# taz.de -- Fernbahntunnel für Main-Metropole: Frankfurt bald unterirdisch
> Die Planung eines unterirdischen Bahnhofs in Frankfurt am Main beginnt.
> Angeblich kostet er 3,6 Milliarden Euro – droht ein neues Stuttgart 21?
IMG Bild: Frankfurt Hauptbahnhof: das Nadelöhr des Rhein-Main-Gebiets
Frankfurt am Main taz | Der 1888 als „Centralbahnhof“ eröffnete Frankfurter
Hauptbahnhof erhält ein unterirdisches Beiwerk. Unter den 24 Gleisen des
Kopfbahnhofs soll in 35 Metern Tiefe ein neuer Fernbahnhof mit vier Gleisen
entstehen.
Durch einen 10 Kilometer langen Tunnel in Ost-West-Richtung wird der neue
[1][Bahnhof an das europäische Netz des Schienenschnellverkehrs] angebunden
werden. Nach Angaben der Bahn hat eine [2][Machbarkeitsstudie] ergeben,
dass ein solcher unterirdischer Fernbahnhof realisiert werden kann. Bahn
und Bund rechnen mit Kosten von 3,6 Milliarden Euro – „Stand jetzt“ – und
einer reinen Bauzeit von 10 Jahren. Beim umstrittenen Fernbahnprojekt
Stuttgart 21 stiegen die Kosten seit der Planungszeit in den 90er Jahren
von damals 2,6 Milliarden Euro auf derzeit avisierte 8,2 Milliarden Euro.
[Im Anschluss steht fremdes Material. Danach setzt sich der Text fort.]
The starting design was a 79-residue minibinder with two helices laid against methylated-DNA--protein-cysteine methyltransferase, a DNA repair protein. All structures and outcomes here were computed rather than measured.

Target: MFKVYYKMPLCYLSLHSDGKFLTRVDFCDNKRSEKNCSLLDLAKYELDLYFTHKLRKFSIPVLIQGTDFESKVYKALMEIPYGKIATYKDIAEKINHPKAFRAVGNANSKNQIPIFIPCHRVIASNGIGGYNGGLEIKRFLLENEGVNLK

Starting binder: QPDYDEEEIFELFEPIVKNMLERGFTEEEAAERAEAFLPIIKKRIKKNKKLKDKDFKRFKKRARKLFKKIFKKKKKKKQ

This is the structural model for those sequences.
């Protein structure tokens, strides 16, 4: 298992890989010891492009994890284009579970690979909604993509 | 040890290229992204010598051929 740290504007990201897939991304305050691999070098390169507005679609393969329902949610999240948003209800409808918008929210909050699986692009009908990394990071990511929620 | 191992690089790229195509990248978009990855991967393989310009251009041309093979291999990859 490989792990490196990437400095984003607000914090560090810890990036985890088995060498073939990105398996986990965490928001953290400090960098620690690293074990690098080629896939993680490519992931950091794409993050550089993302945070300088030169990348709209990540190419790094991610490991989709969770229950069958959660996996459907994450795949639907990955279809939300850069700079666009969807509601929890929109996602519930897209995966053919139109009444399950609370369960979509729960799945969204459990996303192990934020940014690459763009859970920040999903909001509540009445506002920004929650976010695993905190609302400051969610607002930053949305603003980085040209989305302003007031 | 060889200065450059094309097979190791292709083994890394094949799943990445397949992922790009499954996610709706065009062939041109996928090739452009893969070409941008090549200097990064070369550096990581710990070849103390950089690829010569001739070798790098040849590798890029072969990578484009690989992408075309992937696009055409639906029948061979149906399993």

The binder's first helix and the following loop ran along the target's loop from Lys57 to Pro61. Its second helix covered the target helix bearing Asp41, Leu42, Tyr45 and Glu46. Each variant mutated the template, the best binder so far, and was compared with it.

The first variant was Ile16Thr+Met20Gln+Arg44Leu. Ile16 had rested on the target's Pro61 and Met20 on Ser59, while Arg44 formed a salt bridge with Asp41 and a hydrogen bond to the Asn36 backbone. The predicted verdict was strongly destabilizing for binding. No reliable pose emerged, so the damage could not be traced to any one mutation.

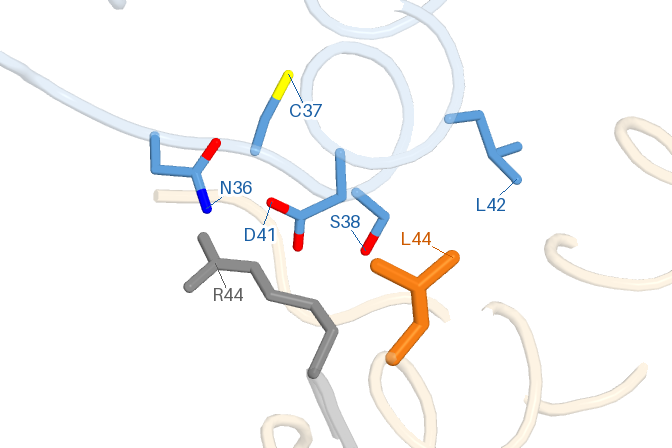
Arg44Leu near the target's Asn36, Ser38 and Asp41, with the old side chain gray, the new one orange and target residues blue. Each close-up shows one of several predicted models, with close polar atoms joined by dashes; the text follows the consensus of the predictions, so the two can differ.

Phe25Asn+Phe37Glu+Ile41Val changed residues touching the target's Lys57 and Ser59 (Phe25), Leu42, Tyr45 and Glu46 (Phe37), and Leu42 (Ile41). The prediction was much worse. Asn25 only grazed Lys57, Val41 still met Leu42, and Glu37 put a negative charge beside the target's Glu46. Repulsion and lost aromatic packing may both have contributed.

Mit dem Land Hessen, den Städten Frankfurt, Offenbach und Hanau haben sich
allerdings bereits bedeutende Player für das Projekt in Frankfurt
ausgesprochen, ebenso zahlreiche Verbände und Organisationen. Anders als
bei [3][Stuttgart 21] sind in Frankfurt auch Umweltverbände und
Klimaschützer wie BUND und ProBahn mit an Bord. Das liegt daran, dass es
eine deutliche qualitative Verbesserung für Bahnfahrer bedeutet.
## „Nadelöhr“ Rhein-Main-Gebiet
Wer mit dem ICE aus Berlin oder München das Rhein-Main-Gebiet erreicht,
erlebt alltäglich das, was Verkehrsstrategen als „Nadelöhr“ bezeichnen. Der
Zug zockelt südlich des Mains durch die Stadtgebiete von Hanau, Offenbach
und Frankfurt, fährt dann über die westliche Mainbrücke in das riesige
Gleisvorfeld des Kopfbahnhofs ein.
Regelmäßig kommt es dabei zu Staus. Züge müssen warten, weil alle Wege des
Fern- und Regionalverkehrs sich in dem Kopfbahnhof kreuzen. Der Bau
separater S-Bahn-Gleise und des unterirdischen S-Bahnhofs mit vier
Bahnsteigen hat den Engpass zwar bereits entlastet. Von einer dem
Fernverkehr vorbehaltenen unterirdischen West-Ost-Achse erwarten die Planer
jedoch eine erhebliche Kapazitätssteigerung.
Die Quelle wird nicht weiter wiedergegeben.